Records drawn from a dataset:

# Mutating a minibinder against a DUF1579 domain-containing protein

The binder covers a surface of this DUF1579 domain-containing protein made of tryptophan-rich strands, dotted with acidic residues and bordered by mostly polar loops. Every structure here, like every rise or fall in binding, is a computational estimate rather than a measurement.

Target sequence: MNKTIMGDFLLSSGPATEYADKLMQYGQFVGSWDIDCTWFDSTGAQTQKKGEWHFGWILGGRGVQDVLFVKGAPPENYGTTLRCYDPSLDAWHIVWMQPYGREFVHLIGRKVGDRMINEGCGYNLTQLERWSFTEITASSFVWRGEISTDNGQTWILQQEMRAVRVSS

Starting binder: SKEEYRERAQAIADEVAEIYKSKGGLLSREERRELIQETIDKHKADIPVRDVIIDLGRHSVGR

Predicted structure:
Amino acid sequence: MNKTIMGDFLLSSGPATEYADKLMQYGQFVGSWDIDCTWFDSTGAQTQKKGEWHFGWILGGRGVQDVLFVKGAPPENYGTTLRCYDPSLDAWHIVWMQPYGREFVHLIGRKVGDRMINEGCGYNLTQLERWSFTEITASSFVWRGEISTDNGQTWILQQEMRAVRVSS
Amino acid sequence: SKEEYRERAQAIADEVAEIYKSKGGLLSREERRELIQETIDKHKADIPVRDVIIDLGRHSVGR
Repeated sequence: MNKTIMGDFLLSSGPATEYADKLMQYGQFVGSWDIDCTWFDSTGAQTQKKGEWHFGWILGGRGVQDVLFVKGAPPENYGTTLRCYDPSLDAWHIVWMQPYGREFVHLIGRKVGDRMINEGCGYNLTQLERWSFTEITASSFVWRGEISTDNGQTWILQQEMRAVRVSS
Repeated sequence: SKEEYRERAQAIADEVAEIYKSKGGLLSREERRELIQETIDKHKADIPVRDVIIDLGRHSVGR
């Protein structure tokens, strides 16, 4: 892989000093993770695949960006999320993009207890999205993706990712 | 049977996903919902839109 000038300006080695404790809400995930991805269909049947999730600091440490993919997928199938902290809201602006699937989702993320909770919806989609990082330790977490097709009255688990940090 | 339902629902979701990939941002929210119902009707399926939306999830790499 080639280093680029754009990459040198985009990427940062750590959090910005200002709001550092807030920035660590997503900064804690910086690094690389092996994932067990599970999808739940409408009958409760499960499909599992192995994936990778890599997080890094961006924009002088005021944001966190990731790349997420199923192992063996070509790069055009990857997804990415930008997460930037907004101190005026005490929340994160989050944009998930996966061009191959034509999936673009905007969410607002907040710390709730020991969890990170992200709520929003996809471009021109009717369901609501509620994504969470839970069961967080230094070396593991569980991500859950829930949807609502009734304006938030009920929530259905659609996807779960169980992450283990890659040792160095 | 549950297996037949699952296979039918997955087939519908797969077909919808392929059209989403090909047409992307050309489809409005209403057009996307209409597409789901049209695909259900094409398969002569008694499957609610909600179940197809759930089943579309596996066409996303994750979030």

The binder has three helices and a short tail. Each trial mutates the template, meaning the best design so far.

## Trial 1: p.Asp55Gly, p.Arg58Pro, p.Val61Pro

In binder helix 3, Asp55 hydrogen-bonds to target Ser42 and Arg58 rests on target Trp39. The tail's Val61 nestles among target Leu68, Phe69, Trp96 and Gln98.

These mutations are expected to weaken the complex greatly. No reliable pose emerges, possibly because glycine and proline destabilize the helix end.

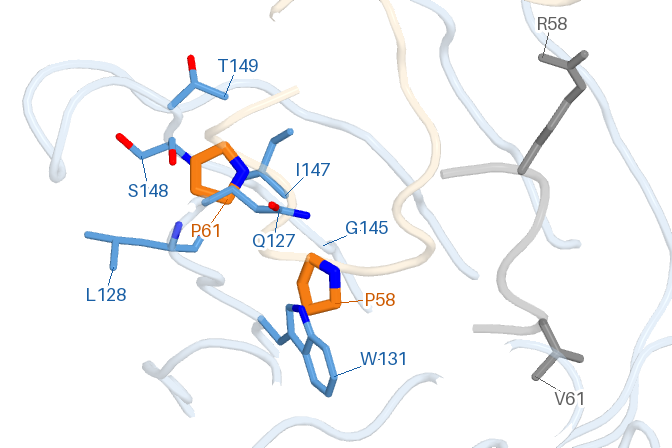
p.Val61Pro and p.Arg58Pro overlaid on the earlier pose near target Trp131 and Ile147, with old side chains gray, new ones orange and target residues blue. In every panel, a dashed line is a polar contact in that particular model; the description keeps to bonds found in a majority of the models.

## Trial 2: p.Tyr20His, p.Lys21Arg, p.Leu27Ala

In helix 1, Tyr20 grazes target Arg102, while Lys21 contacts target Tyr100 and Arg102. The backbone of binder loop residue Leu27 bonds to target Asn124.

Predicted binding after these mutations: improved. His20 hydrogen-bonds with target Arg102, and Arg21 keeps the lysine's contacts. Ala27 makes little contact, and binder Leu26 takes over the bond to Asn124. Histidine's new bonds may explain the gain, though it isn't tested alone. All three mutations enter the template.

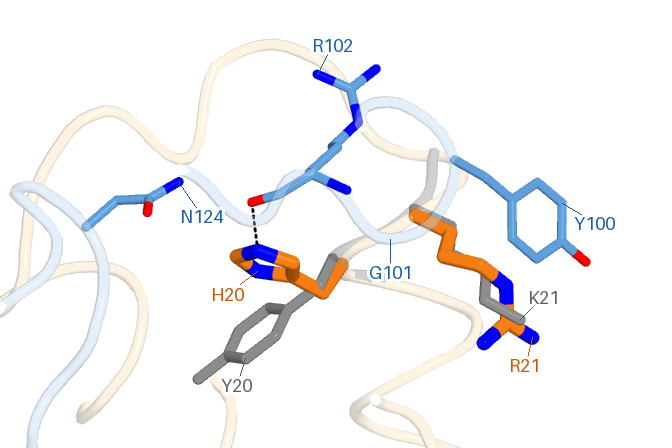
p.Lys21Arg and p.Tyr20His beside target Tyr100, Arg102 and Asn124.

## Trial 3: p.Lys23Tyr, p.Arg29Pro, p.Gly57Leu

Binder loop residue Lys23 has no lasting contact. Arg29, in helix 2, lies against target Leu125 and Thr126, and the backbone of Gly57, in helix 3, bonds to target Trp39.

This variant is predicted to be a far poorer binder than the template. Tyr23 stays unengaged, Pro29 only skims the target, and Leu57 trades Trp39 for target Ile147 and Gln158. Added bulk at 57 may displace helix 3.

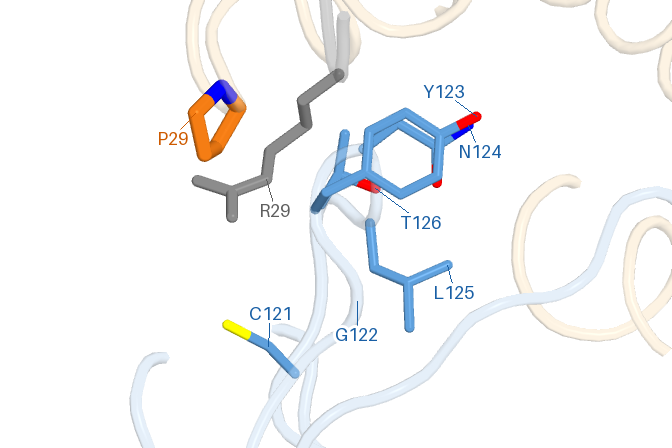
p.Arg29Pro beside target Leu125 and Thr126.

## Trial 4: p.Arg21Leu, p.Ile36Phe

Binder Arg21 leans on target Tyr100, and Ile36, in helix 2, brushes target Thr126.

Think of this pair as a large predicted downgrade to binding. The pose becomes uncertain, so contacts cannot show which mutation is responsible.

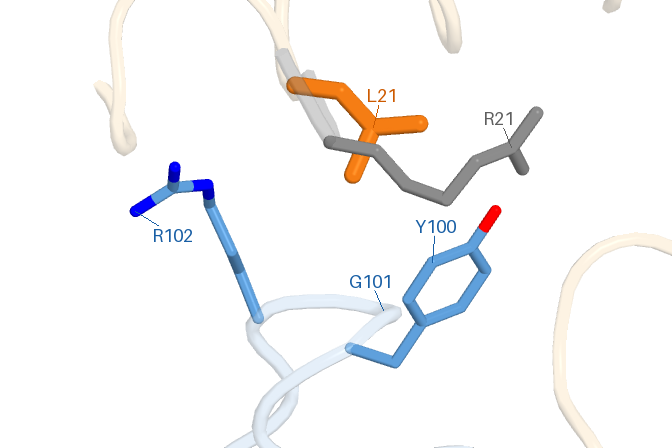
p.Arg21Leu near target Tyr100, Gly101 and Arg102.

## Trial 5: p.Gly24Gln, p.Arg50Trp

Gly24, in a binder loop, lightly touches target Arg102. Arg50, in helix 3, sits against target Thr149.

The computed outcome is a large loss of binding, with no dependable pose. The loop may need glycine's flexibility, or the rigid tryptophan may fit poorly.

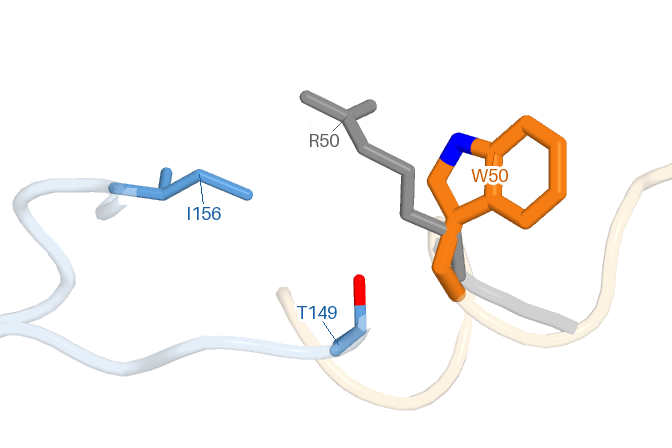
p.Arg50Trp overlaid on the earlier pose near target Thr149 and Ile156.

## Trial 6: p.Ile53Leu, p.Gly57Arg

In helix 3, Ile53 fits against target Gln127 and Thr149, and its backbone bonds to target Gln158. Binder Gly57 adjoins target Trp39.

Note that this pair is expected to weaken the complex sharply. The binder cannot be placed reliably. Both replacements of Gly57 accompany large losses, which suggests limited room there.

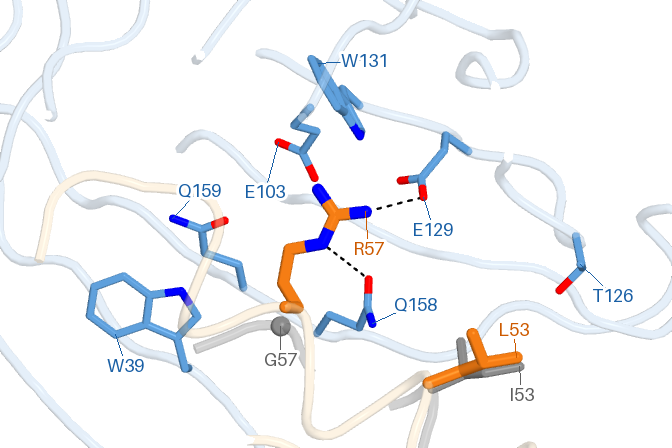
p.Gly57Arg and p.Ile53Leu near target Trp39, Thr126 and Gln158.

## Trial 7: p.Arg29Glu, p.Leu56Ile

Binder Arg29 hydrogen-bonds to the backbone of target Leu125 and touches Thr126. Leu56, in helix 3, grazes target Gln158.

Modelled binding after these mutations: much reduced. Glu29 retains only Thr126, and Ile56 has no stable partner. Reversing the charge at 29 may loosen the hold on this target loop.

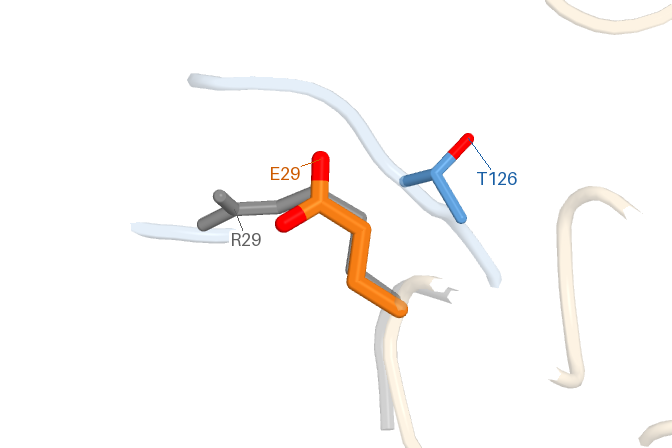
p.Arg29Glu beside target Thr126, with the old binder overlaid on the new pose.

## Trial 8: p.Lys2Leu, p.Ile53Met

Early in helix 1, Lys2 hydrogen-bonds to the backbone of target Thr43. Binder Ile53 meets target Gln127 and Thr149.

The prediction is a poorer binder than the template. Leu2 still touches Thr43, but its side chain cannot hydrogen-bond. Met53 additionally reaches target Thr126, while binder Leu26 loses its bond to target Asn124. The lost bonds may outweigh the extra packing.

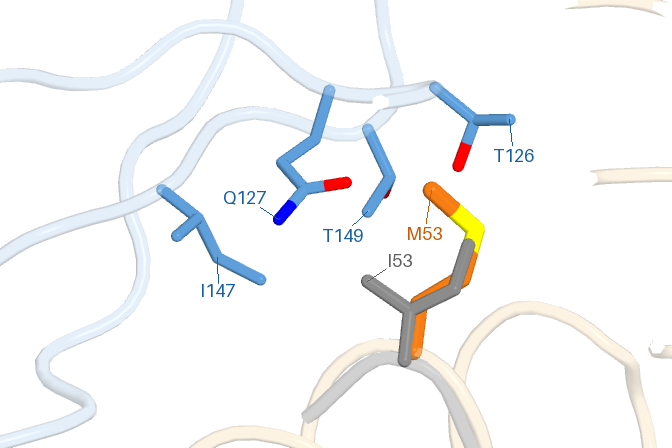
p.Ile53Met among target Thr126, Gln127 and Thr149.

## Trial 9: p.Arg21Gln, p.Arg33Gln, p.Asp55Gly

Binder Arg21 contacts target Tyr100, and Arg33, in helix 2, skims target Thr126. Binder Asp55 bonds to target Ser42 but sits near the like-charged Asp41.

# What this task involves
When a line in the entries above holds the word "weaken", add it to the count, then state only the count.

# Solution to this problem
2